Task brief:
When you reach the line that contains "The p.Leu34Lys/p.Leu72Arg edits", give it back exactly along with each line after it to the end of the entries; skip any pictures.

Material shown:

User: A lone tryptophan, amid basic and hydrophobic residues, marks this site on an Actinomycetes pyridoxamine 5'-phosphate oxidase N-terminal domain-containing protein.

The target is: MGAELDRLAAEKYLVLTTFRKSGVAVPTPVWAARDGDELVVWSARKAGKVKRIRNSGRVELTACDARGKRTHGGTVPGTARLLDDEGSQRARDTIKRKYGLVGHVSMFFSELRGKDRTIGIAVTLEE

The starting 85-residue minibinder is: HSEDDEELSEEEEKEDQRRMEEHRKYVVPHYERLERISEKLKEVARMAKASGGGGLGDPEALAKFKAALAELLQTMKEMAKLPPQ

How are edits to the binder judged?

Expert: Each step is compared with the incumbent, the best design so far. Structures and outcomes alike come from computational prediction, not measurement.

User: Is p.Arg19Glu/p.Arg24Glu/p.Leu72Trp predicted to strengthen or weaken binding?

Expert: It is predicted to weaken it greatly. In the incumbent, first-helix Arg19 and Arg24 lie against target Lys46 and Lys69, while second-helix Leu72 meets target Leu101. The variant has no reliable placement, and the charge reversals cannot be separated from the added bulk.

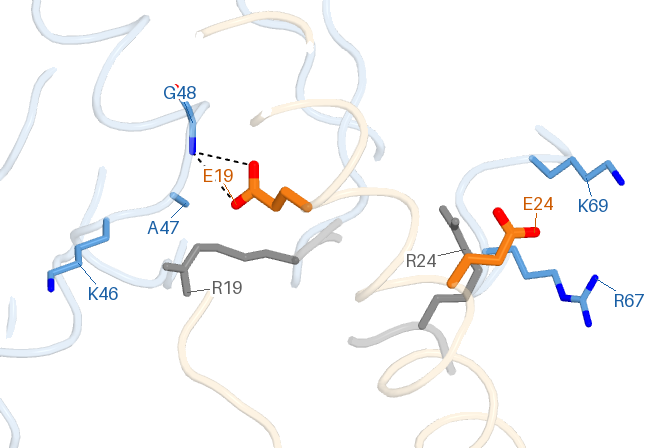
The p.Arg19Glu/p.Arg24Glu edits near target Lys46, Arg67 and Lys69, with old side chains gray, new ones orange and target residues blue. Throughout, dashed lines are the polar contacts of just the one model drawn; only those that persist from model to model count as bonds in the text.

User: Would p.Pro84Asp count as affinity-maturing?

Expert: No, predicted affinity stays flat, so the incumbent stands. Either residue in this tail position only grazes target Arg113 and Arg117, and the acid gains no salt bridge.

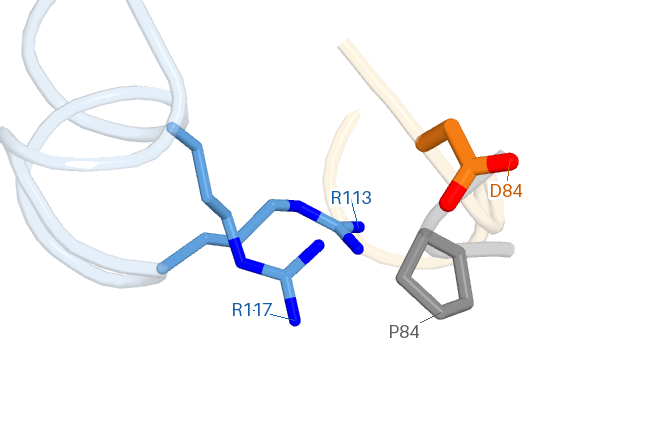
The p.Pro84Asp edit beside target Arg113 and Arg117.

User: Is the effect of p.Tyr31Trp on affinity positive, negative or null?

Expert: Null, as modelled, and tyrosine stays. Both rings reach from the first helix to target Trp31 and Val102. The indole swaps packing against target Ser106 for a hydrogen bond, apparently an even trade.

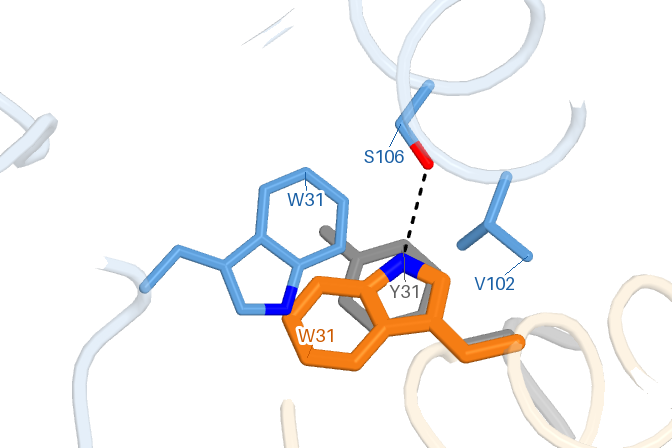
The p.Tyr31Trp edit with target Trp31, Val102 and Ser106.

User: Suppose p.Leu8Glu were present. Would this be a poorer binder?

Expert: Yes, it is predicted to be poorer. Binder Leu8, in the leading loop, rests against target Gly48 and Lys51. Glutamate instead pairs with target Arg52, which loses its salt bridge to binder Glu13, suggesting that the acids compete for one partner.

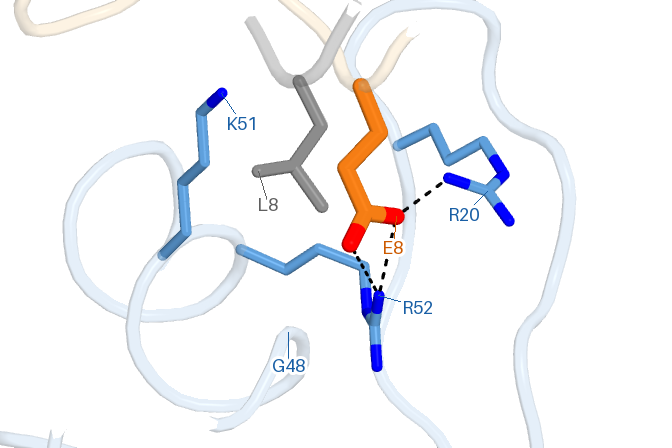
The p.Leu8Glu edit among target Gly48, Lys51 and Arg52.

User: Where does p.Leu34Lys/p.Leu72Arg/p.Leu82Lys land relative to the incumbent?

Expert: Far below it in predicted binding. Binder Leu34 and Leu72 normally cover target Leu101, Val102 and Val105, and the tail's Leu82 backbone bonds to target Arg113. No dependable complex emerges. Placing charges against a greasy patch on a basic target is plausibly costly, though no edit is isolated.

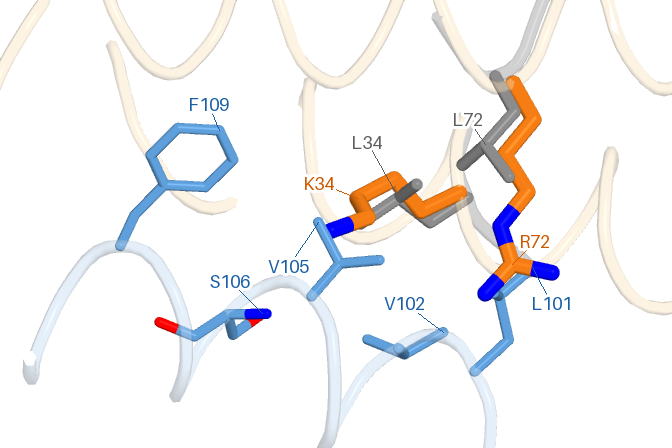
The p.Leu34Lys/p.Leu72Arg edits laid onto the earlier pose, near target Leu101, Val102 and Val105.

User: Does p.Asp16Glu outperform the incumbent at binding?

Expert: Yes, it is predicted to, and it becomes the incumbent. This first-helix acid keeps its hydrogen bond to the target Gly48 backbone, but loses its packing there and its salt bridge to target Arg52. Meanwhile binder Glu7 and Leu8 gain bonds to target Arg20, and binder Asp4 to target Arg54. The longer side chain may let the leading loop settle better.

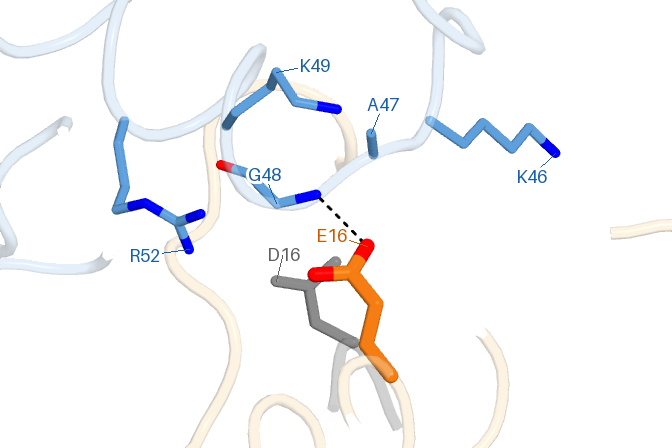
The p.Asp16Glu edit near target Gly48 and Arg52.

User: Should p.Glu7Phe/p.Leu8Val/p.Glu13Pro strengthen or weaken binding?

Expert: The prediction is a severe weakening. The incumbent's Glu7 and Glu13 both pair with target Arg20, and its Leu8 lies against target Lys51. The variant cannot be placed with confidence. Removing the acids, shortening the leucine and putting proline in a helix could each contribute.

Reply to the exercise:
The p.Leu34Lys/p.Leu72Arg edits laid onto the earlier pose, near target Leu101, Val102 and Val105.

User: Does p.Asp16Glu outperform the incumbent at binding?

Expert: Yes, it is predicted to, and it becomes the incumbent. This first-helix acid keeps its hydrogen bond to the target Gly48 backbone, but loses its packing there and its salt bridge to target Arg52. Meanwhile binder Glu7 and Leu8 gain bonds to target Arg20, and binder Asp4 to target Arg54. The longer side chain may let the leading loop settle better.

The p.Asp16Glu edit near target Gly48 and Arg52.

User: Should p.Glu7Phe/p.Leu8Val/p.Glu13Pro strengthen or weaken binding?

Expert: The prediction is a severe weakening. The incumbent's Glu7 and Glu13 both pair with target Arg20, and its Leu8 lies against target Lys51. The variant cannot be placed with confidence. Removing the acids, shortening the leucine and putting proline in a helix could each contribute.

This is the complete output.